§ **Problem statement**:
Among the entries below, find every line that has "SpoVG" and pull it out.

*** Records for this task Section Begins ***

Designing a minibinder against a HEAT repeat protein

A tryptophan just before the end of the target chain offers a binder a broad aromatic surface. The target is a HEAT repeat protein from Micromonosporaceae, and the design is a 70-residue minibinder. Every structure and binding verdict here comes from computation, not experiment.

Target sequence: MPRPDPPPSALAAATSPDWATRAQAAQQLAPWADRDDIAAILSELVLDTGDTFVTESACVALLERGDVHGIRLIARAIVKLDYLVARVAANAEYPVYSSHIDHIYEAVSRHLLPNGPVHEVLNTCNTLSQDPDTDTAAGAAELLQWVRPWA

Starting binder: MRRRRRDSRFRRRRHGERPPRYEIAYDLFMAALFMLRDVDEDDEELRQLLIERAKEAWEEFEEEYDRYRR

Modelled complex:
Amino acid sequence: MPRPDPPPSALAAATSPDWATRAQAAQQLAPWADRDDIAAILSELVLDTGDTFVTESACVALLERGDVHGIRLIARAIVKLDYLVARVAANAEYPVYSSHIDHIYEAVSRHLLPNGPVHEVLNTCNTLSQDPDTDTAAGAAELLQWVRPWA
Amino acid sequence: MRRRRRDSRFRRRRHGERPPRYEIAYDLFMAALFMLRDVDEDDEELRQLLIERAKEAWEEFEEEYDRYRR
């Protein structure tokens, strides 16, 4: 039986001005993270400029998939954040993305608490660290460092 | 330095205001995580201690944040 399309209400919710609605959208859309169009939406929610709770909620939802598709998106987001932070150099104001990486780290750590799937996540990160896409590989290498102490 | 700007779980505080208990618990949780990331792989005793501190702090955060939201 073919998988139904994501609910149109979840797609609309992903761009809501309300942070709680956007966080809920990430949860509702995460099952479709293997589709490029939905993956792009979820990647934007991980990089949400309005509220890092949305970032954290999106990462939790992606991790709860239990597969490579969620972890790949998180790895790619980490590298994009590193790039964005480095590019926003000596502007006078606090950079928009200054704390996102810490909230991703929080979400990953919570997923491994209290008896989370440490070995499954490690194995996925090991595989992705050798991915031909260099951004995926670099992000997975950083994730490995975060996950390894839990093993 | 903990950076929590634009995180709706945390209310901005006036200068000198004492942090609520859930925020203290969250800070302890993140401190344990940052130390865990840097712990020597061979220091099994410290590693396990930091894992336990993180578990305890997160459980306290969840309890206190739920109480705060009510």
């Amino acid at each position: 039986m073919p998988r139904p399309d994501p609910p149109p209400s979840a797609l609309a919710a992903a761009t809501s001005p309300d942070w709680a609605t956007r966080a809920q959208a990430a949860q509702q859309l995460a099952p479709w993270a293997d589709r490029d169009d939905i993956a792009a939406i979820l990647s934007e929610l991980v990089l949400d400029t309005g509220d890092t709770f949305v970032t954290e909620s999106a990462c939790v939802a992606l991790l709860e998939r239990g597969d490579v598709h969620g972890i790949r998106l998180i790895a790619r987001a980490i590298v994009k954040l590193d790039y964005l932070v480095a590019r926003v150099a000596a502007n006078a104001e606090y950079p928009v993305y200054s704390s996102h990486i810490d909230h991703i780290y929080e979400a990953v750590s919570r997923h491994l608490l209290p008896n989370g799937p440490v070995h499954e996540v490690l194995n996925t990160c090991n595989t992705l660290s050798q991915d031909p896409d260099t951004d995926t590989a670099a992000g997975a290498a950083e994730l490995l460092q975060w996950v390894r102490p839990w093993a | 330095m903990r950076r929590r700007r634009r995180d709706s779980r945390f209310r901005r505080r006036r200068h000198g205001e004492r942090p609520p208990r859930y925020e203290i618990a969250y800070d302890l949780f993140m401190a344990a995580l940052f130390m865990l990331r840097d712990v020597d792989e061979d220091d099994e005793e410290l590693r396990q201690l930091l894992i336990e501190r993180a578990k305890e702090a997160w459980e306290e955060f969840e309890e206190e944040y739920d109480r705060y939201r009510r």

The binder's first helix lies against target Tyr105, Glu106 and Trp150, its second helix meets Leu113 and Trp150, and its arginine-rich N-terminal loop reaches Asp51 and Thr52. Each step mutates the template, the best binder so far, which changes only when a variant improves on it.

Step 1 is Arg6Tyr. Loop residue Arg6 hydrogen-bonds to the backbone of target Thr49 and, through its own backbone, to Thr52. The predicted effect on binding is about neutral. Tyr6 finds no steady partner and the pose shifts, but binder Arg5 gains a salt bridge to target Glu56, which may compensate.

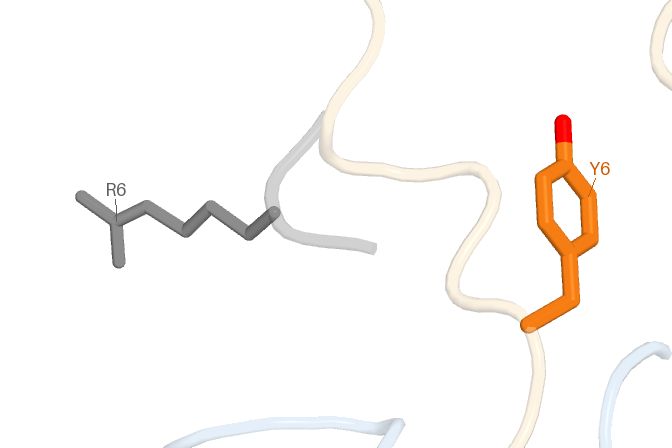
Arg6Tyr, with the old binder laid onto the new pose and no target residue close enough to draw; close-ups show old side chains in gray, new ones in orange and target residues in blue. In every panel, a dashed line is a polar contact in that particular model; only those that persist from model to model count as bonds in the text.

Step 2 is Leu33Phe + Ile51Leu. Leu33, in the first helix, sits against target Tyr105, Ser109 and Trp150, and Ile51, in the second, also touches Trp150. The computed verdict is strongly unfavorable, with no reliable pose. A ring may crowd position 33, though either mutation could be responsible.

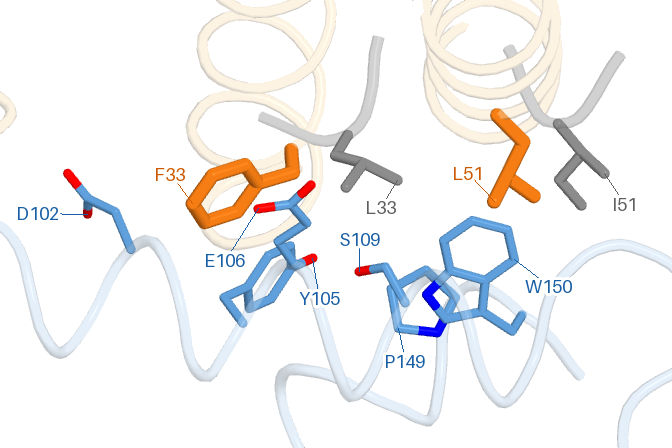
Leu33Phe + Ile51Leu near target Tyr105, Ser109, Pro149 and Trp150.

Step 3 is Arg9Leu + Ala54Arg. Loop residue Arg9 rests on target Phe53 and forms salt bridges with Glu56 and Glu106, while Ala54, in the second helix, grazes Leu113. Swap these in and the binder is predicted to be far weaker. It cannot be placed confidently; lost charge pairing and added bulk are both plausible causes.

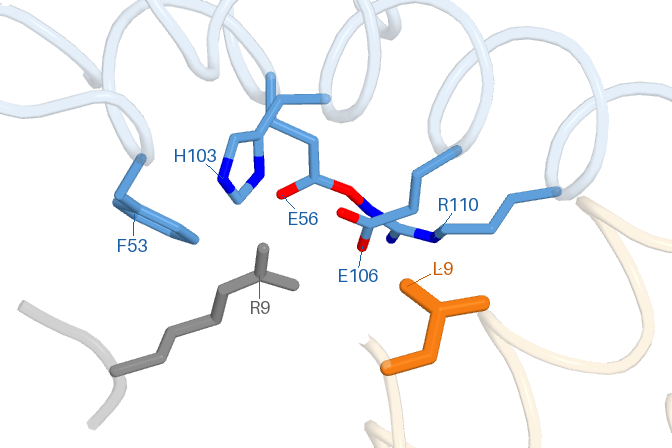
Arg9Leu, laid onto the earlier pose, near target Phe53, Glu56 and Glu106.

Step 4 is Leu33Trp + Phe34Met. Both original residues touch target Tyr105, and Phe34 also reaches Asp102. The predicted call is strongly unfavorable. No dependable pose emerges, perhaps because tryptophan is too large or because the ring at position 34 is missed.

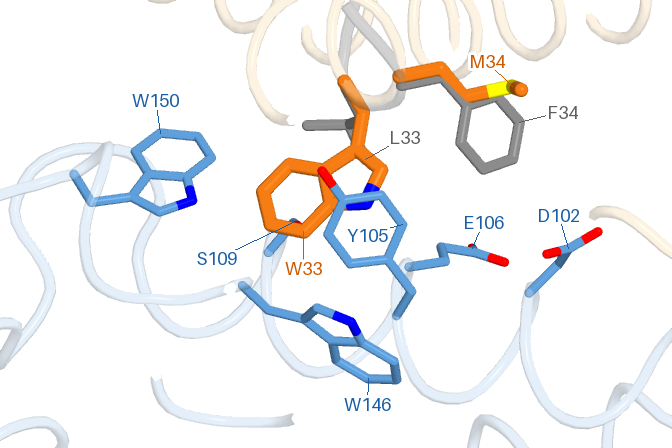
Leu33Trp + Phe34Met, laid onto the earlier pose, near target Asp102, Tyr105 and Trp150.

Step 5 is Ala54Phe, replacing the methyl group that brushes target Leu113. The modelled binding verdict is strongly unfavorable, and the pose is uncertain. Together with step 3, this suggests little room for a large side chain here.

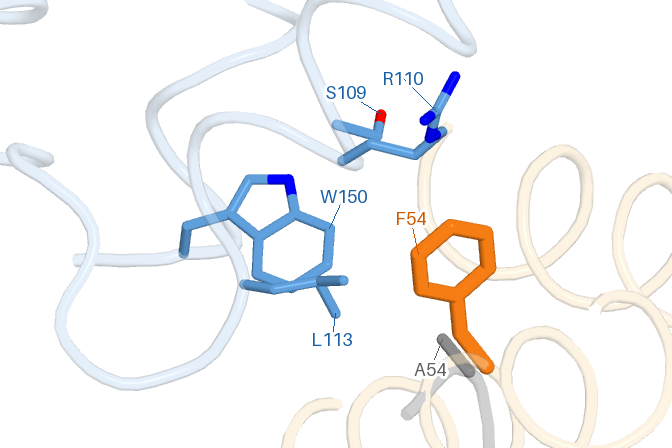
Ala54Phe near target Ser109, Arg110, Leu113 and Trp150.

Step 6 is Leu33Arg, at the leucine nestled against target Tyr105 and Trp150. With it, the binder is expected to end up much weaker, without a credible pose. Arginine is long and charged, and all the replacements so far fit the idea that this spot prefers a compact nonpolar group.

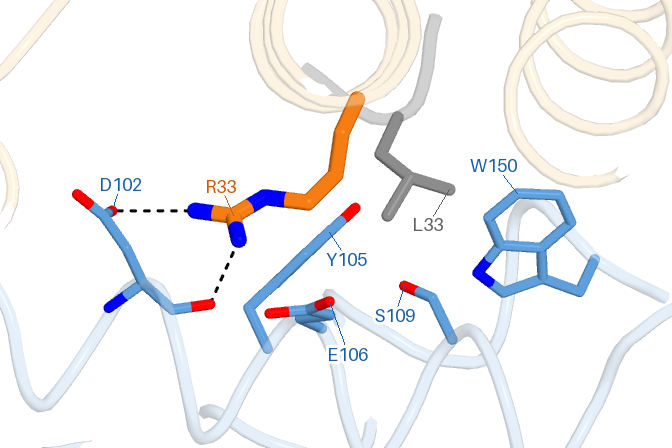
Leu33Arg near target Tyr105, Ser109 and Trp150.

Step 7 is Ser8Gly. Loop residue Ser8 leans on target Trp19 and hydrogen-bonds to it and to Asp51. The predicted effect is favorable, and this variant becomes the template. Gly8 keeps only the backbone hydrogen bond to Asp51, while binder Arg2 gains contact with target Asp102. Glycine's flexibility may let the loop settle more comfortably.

*** Records for this task Section Ends ***
*** Records for this task Section Begins ***

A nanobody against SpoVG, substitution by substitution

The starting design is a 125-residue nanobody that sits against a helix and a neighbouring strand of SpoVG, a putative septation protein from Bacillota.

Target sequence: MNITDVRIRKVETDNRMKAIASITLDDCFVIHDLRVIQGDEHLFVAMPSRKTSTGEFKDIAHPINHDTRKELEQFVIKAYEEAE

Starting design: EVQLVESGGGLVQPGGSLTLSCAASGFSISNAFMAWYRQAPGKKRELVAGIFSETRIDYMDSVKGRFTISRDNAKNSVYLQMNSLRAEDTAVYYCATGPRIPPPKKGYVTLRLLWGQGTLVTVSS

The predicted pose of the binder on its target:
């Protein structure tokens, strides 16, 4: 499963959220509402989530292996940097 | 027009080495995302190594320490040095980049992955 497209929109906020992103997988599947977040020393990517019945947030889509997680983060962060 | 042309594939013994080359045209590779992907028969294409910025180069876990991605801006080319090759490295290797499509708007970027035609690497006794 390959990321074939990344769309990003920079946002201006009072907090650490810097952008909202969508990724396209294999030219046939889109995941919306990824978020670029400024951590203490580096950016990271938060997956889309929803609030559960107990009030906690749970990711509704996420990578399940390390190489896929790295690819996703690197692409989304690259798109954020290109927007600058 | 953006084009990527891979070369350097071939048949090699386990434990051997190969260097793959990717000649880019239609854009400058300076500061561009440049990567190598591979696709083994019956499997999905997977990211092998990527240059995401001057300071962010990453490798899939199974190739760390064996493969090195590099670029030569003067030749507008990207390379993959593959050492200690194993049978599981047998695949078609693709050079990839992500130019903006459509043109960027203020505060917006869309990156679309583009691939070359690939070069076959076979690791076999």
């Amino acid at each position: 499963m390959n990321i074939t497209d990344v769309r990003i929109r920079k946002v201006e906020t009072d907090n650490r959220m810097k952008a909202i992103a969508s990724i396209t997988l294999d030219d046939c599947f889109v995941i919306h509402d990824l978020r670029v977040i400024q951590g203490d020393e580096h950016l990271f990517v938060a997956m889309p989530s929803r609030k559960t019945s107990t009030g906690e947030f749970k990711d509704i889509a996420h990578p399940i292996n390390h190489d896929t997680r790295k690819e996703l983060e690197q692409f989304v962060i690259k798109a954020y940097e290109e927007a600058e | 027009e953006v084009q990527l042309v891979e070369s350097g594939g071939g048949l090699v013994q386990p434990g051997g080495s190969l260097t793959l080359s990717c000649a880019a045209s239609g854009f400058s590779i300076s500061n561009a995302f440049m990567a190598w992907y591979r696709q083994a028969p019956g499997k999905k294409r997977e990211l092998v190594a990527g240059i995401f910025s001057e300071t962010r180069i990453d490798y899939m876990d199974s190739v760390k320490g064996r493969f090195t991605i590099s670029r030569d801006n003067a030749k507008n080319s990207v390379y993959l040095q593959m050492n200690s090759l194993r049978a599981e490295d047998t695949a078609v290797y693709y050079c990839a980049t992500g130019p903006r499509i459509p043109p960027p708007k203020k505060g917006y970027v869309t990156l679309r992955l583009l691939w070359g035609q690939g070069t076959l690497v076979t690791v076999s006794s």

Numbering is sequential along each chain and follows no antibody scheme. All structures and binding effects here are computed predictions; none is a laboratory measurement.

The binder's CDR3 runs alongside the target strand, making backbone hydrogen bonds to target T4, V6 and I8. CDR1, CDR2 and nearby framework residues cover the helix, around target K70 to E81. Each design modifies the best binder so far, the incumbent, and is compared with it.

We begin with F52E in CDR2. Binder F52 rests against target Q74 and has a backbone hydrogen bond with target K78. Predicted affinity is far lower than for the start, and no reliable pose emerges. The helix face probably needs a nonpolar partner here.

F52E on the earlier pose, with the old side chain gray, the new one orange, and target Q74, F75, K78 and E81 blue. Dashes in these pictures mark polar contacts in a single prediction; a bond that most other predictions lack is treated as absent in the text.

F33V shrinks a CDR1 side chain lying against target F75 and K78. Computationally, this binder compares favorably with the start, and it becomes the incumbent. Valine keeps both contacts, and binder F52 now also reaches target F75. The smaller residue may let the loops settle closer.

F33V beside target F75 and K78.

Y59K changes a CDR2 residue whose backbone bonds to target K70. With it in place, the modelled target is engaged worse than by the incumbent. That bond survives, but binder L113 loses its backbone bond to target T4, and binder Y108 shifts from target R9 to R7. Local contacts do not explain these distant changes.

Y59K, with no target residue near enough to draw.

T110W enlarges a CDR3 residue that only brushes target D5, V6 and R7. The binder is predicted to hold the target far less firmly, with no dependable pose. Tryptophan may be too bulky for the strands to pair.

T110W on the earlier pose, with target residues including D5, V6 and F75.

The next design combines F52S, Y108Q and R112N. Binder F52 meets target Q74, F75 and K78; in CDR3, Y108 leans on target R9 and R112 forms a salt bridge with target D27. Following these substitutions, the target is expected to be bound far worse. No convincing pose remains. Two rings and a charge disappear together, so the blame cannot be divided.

*** Records for this task Section Ends ***

§ **Response to this task**:
A nanobody against SpoVG, substitution by substitution
The starting design is a 125-residue nanobody that sits against a helix and a neighbouring strand of SpoVG, a putative septation protein from Bacillota.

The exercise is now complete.